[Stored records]
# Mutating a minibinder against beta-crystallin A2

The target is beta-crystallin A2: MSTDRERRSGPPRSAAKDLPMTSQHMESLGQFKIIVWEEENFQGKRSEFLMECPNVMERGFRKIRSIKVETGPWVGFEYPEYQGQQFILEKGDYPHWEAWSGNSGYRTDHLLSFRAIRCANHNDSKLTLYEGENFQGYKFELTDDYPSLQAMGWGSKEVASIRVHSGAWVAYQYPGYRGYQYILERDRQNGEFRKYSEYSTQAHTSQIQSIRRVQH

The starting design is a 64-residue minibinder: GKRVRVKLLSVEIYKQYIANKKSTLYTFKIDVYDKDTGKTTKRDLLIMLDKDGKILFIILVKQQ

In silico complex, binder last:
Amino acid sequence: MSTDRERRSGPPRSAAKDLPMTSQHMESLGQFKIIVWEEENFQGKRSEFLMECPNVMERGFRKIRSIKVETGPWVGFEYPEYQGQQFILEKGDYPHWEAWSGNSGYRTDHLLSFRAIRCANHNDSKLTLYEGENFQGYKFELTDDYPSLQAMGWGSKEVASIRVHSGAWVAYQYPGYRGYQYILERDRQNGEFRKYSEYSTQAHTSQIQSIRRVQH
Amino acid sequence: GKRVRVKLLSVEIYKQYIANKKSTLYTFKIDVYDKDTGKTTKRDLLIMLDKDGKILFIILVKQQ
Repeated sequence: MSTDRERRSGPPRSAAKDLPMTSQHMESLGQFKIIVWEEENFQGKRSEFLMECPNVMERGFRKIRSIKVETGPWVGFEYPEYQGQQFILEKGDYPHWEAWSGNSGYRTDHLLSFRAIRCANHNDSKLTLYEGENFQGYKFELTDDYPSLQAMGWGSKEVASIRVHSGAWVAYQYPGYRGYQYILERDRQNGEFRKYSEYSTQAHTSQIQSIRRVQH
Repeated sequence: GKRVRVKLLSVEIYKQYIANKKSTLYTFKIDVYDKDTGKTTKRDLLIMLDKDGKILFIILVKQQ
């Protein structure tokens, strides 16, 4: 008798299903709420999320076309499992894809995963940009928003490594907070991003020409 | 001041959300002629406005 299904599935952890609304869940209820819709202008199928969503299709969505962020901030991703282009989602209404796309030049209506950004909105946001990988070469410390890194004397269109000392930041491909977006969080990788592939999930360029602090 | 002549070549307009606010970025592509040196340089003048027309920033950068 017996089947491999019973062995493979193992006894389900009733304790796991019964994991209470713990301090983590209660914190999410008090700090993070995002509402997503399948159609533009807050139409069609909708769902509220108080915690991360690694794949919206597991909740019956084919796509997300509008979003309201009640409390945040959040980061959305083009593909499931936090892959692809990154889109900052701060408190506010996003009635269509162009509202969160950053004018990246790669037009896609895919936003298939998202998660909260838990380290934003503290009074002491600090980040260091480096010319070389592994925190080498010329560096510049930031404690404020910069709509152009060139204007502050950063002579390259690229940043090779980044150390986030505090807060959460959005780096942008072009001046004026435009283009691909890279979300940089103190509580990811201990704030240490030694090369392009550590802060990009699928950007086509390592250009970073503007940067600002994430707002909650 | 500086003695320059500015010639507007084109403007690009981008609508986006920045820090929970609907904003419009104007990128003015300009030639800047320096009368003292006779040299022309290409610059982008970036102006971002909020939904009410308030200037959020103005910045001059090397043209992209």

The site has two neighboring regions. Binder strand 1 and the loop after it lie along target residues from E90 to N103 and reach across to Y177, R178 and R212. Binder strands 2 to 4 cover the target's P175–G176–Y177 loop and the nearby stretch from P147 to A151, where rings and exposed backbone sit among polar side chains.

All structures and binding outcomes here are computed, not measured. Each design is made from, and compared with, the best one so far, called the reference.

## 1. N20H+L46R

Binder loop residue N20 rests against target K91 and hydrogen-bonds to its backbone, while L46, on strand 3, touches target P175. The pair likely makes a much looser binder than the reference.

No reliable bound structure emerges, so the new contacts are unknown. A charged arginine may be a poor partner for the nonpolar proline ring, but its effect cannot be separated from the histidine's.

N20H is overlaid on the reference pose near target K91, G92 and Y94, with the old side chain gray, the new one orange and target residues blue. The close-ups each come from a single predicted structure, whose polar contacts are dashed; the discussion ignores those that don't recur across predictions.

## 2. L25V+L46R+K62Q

- [PROBLEM DETAILS]:
The answer should consist of every line above in which "sequence" appears.

- [SOLUTION FOR THIS EXERCISE]:
Amino acid sequence: MSTDRERRSGPPRSAAKDLPMTSQHMESLGQFKIIVWEEENFQGKRSEFLMECPNVMERGFRKIRSIKVETGPWVGFEYPEYQGQQFILEKGDYPHWEAWSGNSGYRTDHLLSFRAIRCANHNDSKLTLYEGENFQGYKFELTDDYPSLQAMGWGSKEVASIRVHSGAWVAYQYPGYRGYQYILERDRQNGEFRKYSEYSTQAHTSQIQSIRRVQH
Amino acid sequence: GKRVRVKLLSVEIYKQYIANKKSTLYTFKIDVYDKDTGKTTKRDLLIMLDKDGKILFIILVKQQ
Repeated sequence: MSTDRERRSGPPRSAAKDLPMTSQHMESLGQFKIIVWEEENFQGKRSEFLMECPNVMERGFRKIRSIKVETGPWVGFEYPEYQGQQFILEKGDYPHWEAWSGNSGYRTDHLLSFRAIRCANHNDSKLTLYEGENFQGYKFELTDDYPSLQAMGWGSKEVASIRVHSGAWVAYQYPGYRGYQYILERDRQNGEFRKYSEYSTQAHTSQIQSIRRVQH
Repeated sequence: GKRVRVKLLSVEIYKQYIANKKSTLYTFKIDVYDKDTGKTTKRDLLIMLDKDGKILFIILVKQQ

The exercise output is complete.